-- Available data follows --

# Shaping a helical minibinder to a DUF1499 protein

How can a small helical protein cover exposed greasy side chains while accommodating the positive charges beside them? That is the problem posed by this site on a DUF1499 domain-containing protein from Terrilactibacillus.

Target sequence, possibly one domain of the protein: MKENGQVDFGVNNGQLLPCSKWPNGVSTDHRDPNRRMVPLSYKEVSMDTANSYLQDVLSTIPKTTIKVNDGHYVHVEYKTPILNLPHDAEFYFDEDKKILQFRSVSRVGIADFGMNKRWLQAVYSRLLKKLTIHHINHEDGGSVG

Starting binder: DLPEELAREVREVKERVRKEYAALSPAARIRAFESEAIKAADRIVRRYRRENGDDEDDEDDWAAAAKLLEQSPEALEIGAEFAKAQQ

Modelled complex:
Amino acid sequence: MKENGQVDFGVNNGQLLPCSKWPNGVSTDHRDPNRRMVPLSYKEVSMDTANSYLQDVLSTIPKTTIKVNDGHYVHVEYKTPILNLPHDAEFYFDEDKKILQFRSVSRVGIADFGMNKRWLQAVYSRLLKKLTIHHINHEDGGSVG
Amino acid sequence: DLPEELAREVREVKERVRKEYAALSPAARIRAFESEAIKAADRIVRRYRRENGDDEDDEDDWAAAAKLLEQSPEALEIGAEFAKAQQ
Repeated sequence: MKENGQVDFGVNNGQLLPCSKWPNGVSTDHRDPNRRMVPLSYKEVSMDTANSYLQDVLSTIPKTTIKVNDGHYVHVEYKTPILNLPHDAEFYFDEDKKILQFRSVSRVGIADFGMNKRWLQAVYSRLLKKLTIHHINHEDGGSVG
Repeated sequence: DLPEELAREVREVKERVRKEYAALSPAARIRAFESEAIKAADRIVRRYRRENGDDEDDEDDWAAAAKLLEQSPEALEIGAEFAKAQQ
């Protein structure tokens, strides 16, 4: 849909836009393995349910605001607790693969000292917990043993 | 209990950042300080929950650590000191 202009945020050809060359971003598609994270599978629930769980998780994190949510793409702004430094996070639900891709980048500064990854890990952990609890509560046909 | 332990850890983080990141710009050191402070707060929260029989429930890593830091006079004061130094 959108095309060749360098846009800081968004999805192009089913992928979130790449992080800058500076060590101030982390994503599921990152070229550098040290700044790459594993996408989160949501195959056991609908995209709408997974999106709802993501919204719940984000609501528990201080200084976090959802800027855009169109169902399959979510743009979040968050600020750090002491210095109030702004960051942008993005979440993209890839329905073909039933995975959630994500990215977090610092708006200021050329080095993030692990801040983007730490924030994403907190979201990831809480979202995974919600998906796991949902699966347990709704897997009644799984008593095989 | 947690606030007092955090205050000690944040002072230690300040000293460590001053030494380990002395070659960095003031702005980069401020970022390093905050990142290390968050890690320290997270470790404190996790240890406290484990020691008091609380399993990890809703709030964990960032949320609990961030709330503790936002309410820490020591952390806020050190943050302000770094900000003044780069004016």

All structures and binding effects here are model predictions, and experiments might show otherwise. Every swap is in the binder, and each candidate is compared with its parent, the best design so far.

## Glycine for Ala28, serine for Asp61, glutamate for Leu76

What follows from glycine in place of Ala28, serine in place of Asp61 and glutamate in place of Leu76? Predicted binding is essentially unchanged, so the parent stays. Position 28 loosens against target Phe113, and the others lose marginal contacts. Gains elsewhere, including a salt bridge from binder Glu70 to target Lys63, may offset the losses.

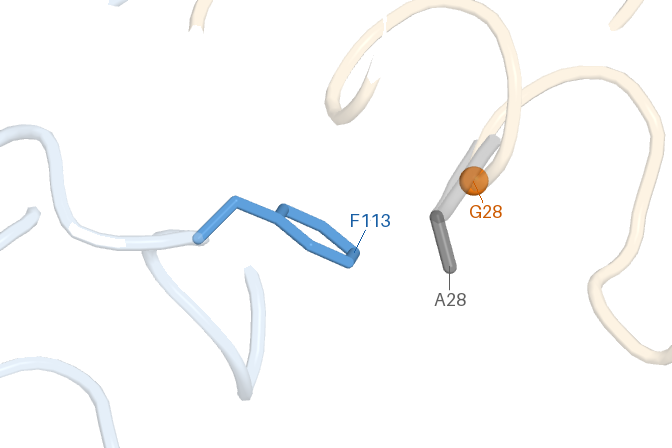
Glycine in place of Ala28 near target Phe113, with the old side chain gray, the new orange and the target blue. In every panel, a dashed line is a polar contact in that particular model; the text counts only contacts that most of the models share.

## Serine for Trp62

-- Available data concluded --

## Work instructions
Line by line, write out the material above exactly, with no images.

## Answer to this task
# Shaping a helical minibinder to a DUF1499 protein

How can a small helical protein cover exposed greasy side chains while accommodating the positive charges beside them? That is the problem posed by this site on a DUF1499 domain-containing protein from Terrilactibacillus.

Target sequence, possibly one domain of the protein: MKENGQVDFGVNNGQLLPCSKWPNGVSTDHRDPNRRMVPLSYKEVSMDTANSYLQDVLSTIPKTTIKVNDGHYVHVEYKTPILNLPHDAEFYFDEDKKILQFRSVSRVGIADFGMNKRWLQAVYSRLLKKLTIHHINHEDGGSVG

Starting binder: DLPEELAREVREVKERVRKEYAALSPAARIRAFESEAIKAADRIVRRYRRENGDDEDDEDDWAAAAKLLEQSPEALEIGAEFAKAQQ

Modelled complex:
Amino acid sequence: MKENGQVDFGVNNGQLLPCSKWPNGVSTDHRDPNRRMVPLSYKEVSMDTANSYLQDVLSTIPKTTIKVNDGHYVHVEYKTPILNLPHDAEFYFDEDKKILQFRSVSRVGIADFGMNKRWLQAVYSRLLKKLTIHHINHEDGGSVG
Amino acid sequence: DLPEELAREVREVKERVRKEYAALSPAARIRAFESEAIKAADRIVRRYRRENGDDEDDEDDWAAAAKLLEQSPEALEIGAEFAKAQQ
Repeated sequence: MKENGQVDFGVNNGQLLPCSKWPNGVSTDHRDPNRRMVPLSYKEVSMDTANSYLQDVLSTIPKTTIKVNDGHYVHVEYKTPILNLPHDAEFYFDEDKKILQFRSVSRVGIADFGMNKRWLQAVYSRLLKKLTIHHINHEDGGSVG
Repeated sequence: DLPEELAREVREVKERVRKEYAALSPAARIRAFESEAIKAADRIVRRYRRENGDDEDDEDDWAAAAKLLEQSPEALEIGAEFAKAQQ
């Protein structure tokens, strides 16, 4: 849909836009393995349910605001607790693969000292917990043993 | 209990950042300080929950650590000191 202009945020050809060359971003598609994270599978629930769980998780994190949510793409702004430094996070639900891709980048500064990854890990952990609890509560046909 | 332990850890983080990141710009050191402070707060929260029989429930890593830091006079004061130094 959108095309060749360098846009800081968004999805192009089913992928979130790449992080800058500076060590101030982390994503599921990152070229550098040290700044790459594993996408989160949501195959056991609908995209709408997974999106709802993501919204719940984000609501528990201080200084976090959802800027855009169109169902399959979510743009979040968050600020750090002491210095109030702004960051942008993005979440993209890839329905073909039933995975959630994500990215977090610092708006200021050329080095993030692990801040983007730490924030994403907190979201990831809480979202995974919600998906796991949902699966347990709704897997009644799984008593095989 | 947690606030007092955090205050000690944040002072230690300040000293460590001053030494380990002395070659960095003031702005980069401020970022390093905050990142290390968050890690320290997270470790404190996790240890406290484990020691008091609380399993990890809703709030964990960032949320609990961030709330503790936002309410820490020591952390806020050190943050302000770094900000003044780069004016």

All structures and binding effects here are model predictions, and experiments might show otherwise. Every swap is in the binder, and each candidate is compared with its parent, the best design so far.

## Glycine for Ala28, serine for Asp61, glutamate for Leu76

What follows from glycine in place of Ala28, serine in place of Asp61 and glutamate in place of Leu76? Predicted binding is essentially unchanged, so the parent stays. Position 28 loosens against target Phe113, and the others lose marginal contacts. Gains elsewhere, including a salt bridge from binder Glu70 to target Lys63, may offset the losses.

Glycine in place of Ala28 near target Phe113, with the old side chain gray, the new orange and the target blue. In every panel, a dashed line is a polar contact in that particular model; the text counts only contacts that most of the models share.

## Serine for Trp62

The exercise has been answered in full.